# Exercise aim
Search the data for "left" and copy every matching line.

○ ○ ○ ○ ○ ○ ○

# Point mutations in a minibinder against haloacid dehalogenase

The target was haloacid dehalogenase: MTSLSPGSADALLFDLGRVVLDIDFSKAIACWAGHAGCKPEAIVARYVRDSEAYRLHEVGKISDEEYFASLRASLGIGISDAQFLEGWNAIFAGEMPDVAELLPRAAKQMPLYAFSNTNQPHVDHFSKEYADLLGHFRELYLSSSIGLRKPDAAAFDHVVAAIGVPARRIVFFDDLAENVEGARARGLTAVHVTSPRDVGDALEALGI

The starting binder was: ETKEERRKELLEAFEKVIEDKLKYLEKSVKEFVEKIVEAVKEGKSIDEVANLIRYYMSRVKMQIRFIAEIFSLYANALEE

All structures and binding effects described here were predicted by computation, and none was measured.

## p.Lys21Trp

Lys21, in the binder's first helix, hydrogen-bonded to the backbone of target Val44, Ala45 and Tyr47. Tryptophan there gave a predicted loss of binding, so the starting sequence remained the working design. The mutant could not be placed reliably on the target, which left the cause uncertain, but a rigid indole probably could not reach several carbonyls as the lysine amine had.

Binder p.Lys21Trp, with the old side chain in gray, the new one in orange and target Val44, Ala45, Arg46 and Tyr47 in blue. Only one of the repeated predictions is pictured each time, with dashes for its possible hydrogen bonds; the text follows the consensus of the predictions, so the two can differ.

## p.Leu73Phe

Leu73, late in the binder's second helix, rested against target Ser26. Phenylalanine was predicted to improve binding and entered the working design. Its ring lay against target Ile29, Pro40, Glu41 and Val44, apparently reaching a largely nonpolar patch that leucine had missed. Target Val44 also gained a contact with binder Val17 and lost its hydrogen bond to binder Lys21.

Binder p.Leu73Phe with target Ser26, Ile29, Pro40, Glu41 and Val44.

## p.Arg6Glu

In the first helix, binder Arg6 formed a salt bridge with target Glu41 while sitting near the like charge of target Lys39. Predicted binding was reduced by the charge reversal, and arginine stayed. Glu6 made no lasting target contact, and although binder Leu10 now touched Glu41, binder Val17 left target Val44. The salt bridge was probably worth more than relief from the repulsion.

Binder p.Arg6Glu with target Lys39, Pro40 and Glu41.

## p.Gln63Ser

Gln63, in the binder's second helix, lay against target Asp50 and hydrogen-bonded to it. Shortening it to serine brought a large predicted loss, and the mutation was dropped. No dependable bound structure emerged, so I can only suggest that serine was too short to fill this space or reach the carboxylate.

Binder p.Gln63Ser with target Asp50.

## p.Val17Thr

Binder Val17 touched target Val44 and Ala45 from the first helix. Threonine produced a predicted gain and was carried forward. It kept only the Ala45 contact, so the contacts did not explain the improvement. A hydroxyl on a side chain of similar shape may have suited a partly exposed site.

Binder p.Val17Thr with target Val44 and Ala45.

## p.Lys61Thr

○ ○ ○ ○ ○ ○ ○

# Response box
Lys21, in the binder's first helix, hydrogen-bonded to the backbone of target Val44, Ala45 and Tyr47. Tryptophan there gave a predicted loss of binding, so the starting sequence remained the working design. The mutant could not be placed reliably on the target, which left the cause uncertain, but a rigid indole probably could not reach several carbonyls as the lysine amine had.
In the first helix, binder Arg6 formed a salt bridge with target Glu41 while sitting near the like charge of target Lys39. Predicted binding was reduced by the charge reversal, and arginine stayed. Glu6 made no lasting target contact, and although binder Leu10 now touched Glu41, binder Val17 left target Val44. The salt bridge was probably worth more than relief from the repulsion.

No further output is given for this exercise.